For the last month, signature gatherers have been hitting the pavement at football games, bars, grocery stores and coffee shops trying to get enough signatures to put a hold on the ban until the signatures are verified and the law is put to a citywide vote in November, Ann Kelsey, an organizer with BantheBan3.org, said.

The group is the principal group involved in the signature gathering campaign and has gained the support of San Diego County Young Democrats and the UCSD Graduate Student Association. They plan to hand in the pages of signatures to the city clerk on Friday, Jan 4., she said.

"We're definitely cautiously optimistic that we're on target with the signatures," Kelsey said.

In a last-stand effort to gather enough signatures, organizers with Freepb.org, a group advocating responsible alcohol consumption, will host a signature gathering party at the stretch of beach near Reed Street Thursday, Jan. 3, from 3 to 8 p.m., according to an email circulated from the group.

The beach at the end of Reed Street happens to be the site where a melee involving several hundred people broke out on Labor Day. Labor Day is one of the major holidays that bring hundreds of thousands of people to San Diego beaches.

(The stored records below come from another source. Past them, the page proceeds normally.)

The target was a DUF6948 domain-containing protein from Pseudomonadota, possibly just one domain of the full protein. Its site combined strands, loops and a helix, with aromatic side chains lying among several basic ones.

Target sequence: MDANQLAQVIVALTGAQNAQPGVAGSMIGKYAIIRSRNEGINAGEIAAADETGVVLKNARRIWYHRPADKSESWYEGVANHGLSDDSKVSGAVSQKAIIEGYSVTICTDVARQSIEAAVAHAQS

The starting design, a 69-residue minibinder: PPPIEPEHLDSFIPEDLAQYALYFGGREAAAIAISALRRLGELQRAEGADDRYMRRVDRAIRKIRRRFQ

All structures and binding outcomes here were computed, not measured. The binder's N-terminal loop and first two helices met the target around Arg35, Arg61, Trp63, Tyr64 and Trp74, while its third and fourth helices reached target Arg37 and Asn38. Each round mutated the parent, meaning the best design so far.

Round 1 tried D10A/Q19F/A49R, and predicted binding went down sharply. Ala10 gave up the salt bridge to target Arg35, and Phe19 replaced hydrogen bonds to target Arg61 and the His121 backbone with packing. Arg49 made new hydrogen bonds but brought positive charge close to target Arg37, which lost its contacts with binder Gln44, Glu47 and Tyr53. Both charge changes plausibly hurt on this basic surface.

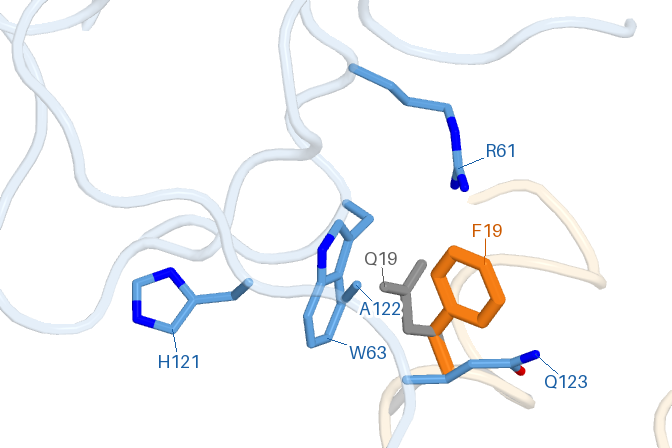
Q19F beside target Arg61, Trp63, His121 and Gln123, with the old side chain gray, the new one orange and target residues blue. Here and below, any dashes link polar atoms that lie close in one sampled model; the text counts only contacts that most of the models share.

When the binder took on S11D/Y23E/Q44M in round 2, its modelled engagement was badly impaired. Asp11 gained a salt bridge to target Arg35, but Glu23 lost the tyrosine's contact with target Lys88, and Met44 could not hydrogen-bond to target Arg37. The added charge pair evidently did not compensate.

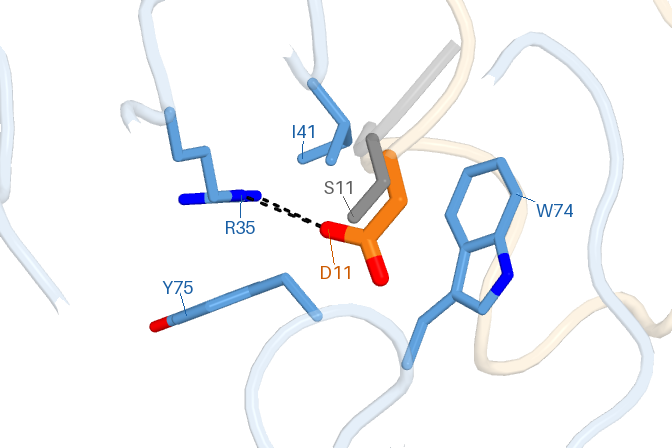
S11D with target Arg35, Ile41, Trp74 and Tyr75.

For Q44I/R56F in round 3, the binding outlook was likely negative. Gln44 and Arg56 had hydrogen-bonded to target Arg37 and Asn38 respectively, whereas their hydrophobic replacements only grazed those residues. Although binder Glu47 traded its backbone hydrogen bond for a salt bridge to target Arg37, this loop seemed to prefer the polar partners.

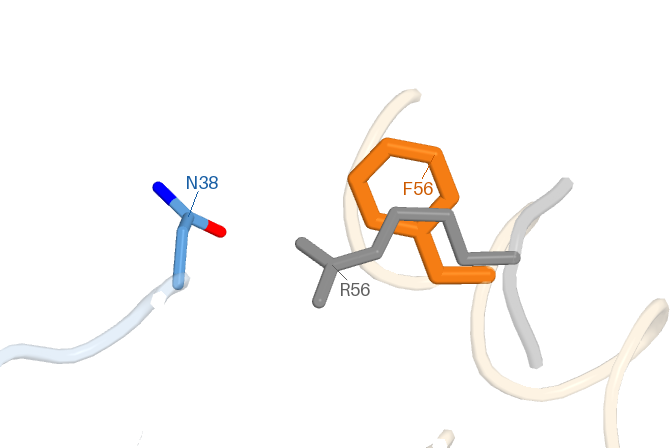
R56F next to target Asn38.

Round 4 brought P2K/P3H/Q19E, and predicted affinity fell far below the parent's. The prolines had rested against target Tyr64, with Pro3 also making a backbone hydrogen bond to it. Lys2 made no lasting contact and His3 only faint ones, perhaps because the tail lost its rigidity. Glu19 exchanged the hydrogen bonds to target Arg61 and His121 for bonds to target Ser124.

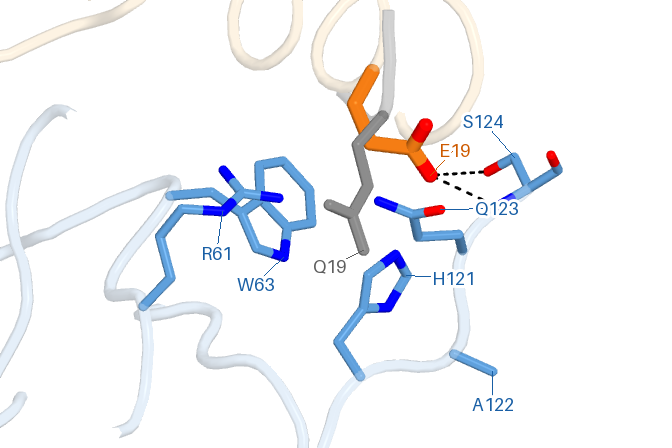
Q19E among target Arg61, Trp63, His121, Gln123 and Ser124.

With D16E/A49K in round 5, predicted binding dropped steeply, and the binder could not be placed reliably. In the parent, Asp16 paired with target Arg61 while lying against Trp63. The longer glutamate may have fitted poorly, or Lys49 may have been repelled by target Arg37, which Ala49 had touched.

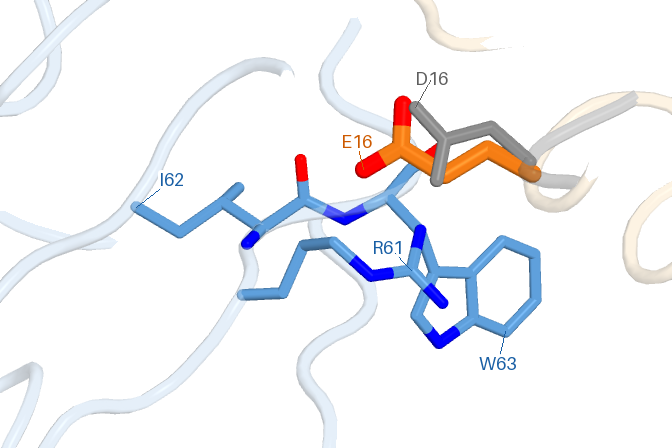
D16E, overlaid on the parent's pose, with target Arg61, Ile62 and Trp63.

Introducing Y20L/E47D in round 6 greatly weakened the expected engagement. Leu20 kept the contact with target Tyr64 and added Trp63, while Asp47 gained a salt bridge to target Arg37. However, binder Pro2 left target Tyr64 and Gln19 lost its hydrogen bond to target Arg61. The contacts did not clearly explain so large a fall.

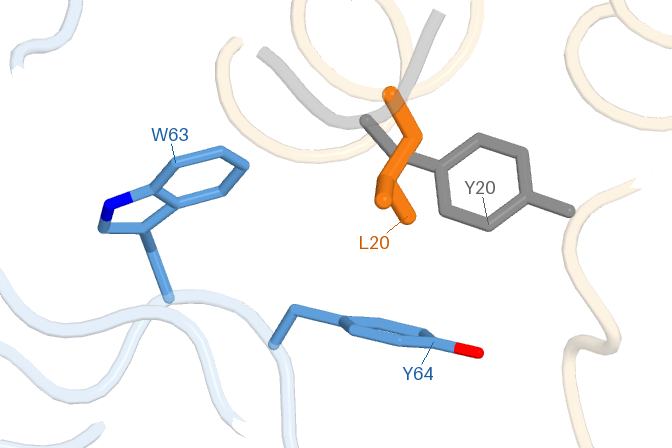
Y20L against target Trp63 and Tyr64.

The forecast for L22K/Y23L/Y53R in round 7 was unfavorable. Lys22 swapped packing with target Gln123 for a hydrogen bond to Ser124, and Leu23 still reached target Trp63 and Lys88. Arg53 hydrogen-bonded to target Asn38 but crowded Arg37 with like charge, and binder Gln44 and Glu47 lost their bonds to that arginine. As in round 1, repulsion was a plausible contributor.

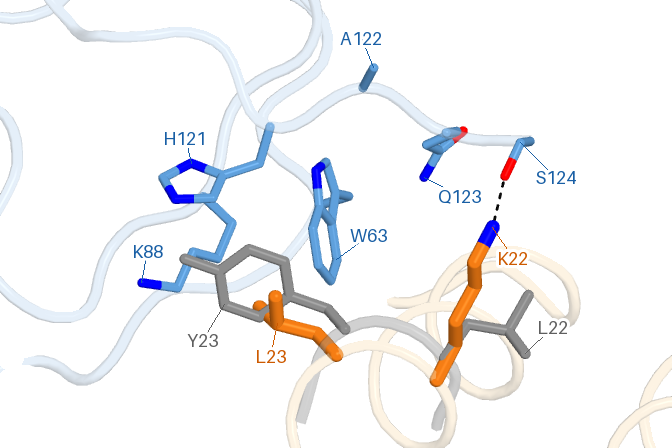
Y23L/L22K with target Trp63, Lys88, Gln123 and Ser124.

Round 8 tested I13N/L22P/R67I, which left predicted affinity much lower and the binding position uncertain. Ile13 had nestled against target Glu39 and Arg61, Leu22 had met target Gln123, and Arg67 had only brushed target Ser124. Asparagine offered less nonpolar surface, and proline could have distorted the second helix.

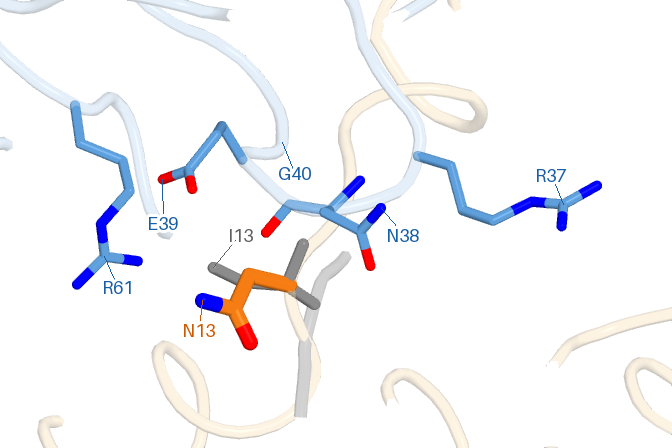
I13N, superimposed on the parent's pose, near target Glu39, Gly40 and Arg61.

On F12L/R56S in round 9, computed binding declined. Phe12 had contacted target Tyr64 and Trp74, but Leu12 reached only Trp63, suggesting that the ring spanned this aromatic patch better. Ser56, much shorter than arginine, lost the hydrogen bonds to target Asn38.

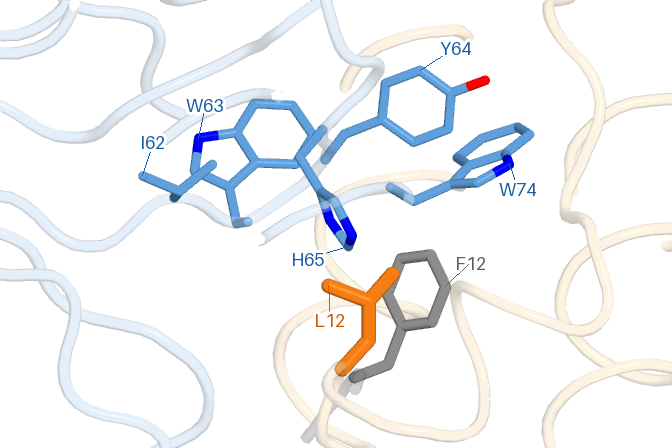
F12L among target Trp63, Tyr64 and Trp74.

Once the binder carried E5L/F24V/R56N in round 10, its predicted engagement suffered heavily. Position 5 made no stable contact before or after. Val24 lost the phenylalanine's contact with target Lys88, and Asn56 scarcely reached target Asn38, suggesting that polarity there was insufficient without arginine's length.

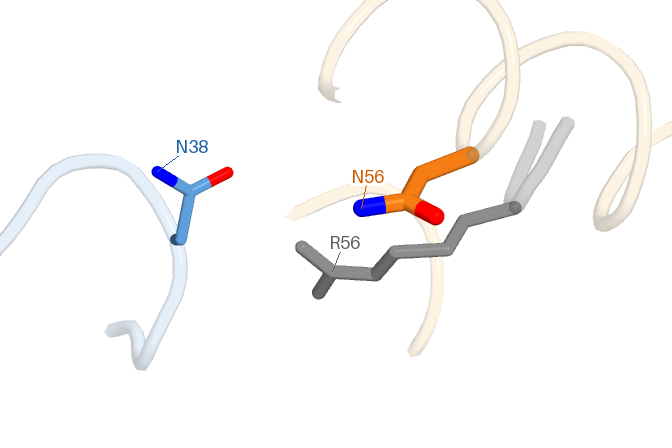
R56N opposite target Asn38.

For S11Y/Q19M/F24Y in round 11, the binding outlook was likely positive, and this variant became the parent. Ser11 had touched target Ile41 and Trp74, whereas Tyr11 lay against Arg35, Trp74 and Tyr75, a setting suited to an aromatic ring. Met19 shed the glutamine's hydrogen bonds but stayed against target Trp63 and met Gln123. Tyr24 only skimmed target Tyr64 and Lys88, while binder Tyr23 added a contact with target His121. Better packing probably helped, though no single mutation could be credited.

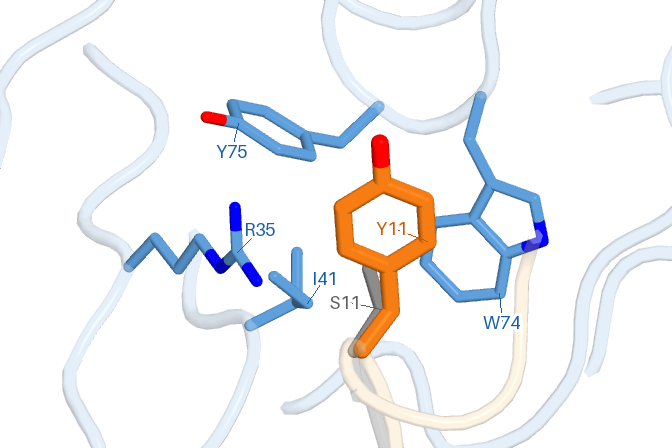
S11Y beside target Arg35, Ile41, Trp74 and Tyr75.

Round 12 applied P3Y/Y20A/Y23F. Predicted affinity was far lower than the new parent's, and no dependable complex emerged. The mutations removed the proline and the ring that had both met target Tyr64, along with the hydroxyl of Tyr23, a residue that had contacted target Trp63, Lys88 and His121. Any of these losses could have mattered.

The brawl, which was broadcast on television news programs around the country, spurred Councilman Kevin Faulconer to push for the one-year temporary ban. The City Council voted 5-2 Nov. 5 to adopt the resolution. Should the resolution hold up, the council would revisit the issue in 2009, according to city documents.

All residents would need, however, is that one-year temporary ban to prove the beach is better without alcohol, said Jerry Hall, an organizer with Safebeaches.org and a beach resident.

"We've seen what alcohol on the beach has done; let's see what happens without it," he said.

If the ban stays afloat, police have said they would expect to see a reduction in alcohol-related crime on the beach, including public urination, alcohol-related violence and underage drinking on the beach.

"All we're asking for is a one-year trial, and then a year from now that's the time to measure things," Hall said.

Beach-area residents have taken the brunt of the cumulative effects of allowing alcohol on the beach affecting their quality of life, Hall said.

Jeremy Malecha, board member and co-founder of Freepb.org, said that the legislation is expansive and overreaching,

Malecha said that he would like to see changes to the legislation that acknowledge the problems but also focus on specific solutions rather than a ban, such as more restrooms and more enforcement on targeted problem areas along the beach.

"What are our qualifications? What do we view as a success? What do we view as a failure? And its important that we have that outline before we go into this temporary legislation," he said.

Malecha added that the city's voters have spoken on this issue in the past and rejected it. In November 2002, the city voted against Prop G by a slim margin. The legislation would have created alcohol-free zones along portions of the beach.